Publiée dimanche soir sur Facebook, la photo a été partagée des milliers de fois. Elle a aussi envahi Twitter. Et partout les mêmes réactions : indignation, effroi, colère. C'est Wilfred lui-même qui a posté la photo sur sa page, on le voit le visage tuméfié. L'image est difficile à soutenir, "voici le visage de l'homophobie", écrit-il sur le réseau social. Ce Néerlandais qui vit à Paris depuis neuf ans a été passé à tabac samedi soir alors qu'il rentrait en chez lui avec son compagnon, Olivier, bras dessus bras dessous.
Ce soir-là, les deux hommes se dirigent vers la station de métro Ourcq, dans le 19e arrondissement de la capitale, quand un groupe d'individus les apostrophent. "Des homos, ah, des homosexuels !" entendent-ils. Tout s'est passé très rapidement, "on n'a pas eu le temps de regarder d'où ça venait", me confie Wilfred. Olivier prend des coups dans les yeux à six reprises, il ne voit plus rien. Wilfred est poussé à terre, sa tête est frappée "comme un ballon de foot". "Ça n'a pas duré plus de deux minutes, j'hurlais, alors ils se sont enfuis...", assure Olivier.

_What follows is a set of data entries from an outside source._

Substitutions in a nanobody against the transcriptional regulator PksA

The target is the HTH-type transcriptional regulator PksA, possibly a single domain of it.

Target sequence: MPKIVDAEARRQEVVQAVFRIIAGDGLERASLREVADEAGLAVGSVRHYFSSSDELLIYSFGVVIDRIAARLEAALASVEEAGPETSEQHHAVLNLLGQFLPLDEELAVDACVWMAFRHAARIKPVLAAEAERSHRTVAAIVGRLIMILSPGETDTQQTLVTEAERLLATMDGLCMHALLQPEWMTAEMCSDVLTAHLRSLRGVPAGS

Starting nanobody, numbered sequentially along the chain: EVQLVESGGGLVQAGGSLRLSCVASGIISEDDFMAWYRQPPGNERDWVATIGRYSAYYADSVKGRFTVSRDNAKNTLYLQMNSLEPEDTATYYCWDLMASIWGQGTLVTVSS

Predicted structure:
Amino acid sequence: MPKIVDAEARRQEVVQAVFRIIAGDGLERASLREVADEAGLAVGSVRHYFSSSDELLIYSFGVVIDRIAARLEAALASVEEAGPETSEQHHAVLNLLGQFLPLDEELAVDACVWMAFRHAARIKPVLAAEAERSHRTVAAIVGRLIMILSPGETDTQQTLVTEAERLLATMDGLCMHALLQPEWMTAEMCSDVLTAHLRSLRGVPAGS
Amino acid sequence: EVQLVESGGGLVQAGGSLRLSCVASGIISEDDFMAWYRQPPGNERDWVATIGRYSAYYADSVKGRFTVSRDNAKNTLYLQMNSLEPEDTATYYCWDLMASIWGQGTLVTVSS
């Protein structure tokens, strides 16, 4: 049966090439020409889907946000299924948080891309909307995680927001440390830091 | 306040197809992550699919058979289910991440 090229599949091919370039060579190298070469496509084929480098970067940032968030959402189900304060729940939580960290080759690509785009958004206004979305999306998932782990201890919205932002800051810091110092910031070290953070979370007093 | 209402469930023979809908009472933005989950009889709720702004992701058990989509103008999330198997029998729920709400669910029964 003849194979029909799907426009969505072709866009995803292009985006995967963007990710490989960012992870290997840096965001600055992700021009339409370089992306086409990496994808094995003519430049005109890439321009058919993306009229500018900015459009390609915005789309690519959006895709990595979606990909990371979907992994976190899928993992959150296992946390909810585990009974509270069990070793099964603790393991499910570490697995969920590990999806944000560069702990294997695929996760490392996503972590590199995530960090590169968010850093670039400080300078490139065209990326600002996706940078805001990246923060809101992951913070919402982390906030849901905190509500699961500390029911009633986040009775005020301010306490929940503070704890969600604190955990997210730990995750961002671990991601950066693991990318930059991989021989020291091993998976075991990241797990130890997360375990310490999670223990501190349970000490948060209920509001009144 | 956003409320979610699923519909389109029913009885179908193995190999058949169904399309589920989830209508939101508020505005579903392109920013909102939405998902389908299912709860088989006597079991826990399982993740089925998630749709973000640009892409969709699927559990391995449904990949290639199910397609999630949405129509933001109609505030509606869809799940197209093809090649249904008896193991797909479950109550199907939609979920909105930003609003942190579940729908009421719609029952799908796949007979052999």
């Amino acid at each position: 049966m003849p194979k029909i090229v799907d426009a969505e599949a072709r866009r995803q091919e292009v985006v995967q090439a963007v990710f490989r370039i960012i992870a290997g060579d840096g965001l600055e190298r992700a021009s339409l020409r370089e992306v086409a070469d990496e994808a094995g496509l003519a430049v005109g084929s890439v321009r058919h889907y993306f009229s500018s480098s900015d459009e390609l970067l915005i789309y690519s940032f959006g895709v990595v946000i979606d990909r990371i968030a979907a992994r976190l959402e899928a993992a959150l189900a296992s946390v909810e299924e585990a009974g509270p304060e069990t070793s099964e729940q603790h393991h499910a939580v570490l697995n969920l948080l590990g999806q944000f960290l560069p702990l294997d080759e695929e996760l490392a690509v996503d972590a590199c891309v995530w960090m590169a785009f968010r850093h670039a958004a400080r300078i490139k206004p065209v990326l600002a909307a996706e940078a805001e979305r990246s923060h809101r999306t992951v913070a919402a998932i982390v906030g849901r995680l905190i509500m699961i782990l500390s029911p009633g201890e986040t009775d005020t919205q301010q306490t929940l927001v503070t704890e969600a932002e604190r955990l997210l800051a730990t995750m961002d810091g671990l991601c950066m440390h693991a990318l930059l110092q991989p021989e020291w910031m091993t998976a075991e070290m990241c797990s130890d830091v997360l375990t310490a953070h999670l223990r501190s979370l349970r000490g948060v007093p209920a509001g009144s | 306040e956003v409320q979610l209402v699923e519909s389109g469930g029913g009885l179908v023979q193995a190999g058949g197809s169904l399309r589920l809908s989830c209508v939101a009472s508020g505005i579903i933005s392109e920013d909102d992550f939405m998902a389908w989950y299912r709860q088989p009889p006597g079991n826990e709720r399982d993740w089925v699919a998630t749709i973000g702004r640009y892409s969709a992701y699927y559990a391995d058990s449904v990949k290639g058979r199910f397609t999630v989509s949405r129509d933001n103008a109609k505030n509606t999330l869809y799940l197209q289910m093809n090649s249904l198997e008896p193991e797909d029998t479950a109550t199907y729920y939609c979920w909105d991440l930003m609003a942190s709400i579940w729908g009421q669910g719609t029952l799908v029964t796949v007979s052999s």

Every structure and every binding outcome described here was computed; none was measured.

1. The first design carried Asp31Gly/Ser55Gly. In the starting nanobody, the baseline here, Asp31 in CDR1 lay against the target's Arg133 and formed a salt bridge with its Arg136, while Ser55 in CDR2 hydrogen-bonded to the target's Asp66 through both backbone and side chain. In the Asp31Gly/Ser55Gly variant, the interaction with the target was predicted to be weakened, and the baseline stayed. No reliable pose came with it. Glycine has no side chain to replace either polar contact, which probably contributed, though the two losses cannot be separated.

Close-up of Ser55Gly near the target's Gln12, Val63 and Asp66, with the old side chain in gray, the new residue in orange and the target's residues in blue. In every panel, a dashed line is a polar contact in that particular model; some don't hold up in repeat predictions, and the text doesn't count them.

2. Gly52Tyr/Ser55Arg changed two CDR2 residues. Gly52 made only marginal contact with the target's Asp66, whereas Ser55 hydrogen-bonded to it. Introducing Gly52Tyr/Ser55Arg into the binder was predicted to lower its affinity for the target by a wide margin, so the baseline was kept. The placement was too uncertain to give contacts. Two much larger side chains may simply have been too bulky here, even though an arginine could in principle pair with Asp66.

La police et le samu arrivent rapidement sur place, Wilfred reprend connaissance dans l'ambulance et constate qu'il a le visage ensanglanté. Il souffre de différentes lésions au front et au nez, "sept fractures au total", il a aussi perdu une dent. Des blessures qui lui valent dix jours d'incapacité totale de travail (ITT). Wilfred n'a aucun souvenir de cette agression, "quelque part cela me permet de ne pas être trop traumatisé", relativise-t-il dans un sourire. Son ami, Olivier a retiré les miroirs de leur appartement. Lui aussi a lui été blessé aux yeux et à la bouche, il s'en tire avec huit jours d'ITT.

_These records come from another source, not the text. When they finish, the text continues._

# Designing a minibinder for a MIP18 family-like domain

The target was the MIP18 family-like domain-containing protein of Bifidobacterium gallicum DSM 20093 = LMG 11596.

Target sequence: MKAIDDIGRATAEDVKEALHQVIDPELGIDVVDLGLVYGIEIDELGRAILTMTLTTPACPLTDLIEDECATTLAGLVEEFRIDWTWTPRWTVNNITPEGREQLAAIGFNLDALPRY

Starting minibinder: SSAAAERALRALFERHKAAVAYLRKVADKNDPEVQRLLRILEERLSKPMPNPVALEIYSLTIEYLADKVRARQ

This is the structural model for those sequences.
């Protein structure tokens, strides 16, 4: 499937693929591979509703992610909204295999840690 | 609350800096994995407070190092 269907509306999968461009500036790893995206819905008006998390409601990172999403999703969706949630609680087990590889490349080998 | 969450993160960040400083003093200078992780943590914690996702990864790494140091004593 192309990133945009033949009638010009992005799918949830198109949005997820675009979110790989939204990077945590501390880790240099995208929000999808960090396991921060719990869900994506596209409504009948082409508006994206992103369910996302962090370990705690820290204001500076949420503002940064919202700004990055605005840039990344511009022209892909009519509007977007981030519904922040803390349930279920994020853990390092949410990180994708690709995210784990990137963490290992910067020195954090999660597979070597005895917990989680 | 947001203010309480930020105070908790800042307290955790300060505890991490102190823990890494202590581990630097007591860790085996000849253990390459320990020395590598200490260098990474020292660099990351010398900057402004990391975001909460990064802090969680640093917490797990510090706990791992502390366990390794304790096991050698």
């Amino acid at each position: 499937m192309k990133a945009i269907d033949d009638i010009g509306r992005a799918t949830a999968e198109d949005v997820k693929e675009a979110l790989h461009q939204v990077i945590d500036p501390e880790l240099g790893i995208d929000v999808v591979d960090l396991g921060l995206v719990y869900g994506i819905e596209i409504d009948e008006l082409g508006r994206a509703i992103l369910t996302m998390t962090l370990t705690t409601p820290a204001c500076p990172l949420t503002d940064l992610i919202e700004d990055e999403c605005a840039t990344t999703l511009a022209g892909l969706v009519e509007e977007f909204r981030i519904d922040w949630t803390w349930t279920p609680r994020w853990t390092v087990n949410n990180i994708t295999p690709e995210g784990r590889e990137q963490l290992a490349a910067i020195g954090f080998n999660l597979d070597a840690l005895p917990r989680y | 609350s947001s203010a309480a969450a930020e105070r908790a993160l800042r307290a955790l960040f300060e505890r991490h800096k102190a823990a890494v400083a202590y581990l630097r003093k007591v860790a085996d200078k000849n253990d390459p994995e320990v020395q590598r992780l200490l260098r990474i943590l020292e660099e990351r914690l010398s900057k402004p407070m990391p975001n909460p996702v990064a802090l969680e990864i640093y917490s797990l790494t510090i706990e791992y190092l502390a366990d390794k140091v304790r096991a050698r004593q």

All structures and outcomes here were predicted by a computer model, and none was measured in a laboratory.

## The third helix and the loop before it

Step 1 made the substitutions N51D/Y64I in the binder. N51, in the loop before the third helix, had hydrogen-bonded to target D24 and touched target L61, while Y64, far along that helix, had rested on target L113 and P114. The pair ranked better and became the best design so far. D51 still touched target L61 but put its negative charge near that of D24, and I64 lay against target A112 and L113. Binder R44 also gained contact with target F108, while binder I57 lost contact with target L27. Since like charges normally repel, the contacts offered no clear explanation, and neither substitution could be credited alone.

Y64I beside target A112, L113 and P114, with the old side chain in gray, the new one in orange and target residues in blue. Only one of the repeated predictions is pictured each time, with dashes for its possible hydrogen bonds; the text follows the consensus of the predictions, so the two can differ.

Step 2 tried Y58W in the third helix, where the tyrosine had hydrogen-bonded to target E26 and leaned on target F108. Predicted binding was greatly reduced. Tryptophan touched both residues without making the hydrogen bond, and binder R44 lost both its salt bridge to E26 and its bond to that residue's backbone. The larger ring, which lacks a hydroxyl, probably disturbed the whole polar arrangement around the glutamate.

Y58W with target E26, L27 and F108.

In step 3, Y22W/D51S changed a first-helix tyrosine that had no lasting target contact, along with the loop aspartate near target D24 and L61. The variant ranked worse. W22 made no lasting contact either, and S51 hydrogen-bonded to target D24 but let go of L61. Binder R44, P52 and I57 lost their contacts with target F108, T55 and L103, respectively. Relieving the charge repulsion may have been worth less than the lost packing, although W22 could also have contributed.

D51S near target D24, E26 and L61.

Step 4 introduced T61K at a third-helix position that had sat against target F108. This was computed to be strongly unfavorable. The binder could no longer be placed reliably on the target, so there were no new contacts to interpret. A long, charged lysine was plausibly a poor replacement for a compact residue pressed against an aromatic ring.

"Il fallait que ce soit vu"
Les deux jeunes hommes vont porter plainte ce lundi pour agression à caractère homophobe. S'ils n'ont pas pu voir leurs agresseurs, ils espèrent qu'une caméra de vidéosurveillance a capté l'agression. Encore sous le choc, ils décrivent un "déchaînement de haine très impressionnant". "D'habitude, on fait en sorte d'être invisibles : on fait attention à ne pas être trop proches dans la rue, on ne se tient pas la main, on ne s'embrasse pas pour ne pas attirer les regards, raconte Wilfred. Là, on était un peu grisé, de bonne humeur, alors on s'est permis de se prendre le bras. Toute cette violence gratuite déversée en une minute en raison de notre homosexualité est triste et choquante."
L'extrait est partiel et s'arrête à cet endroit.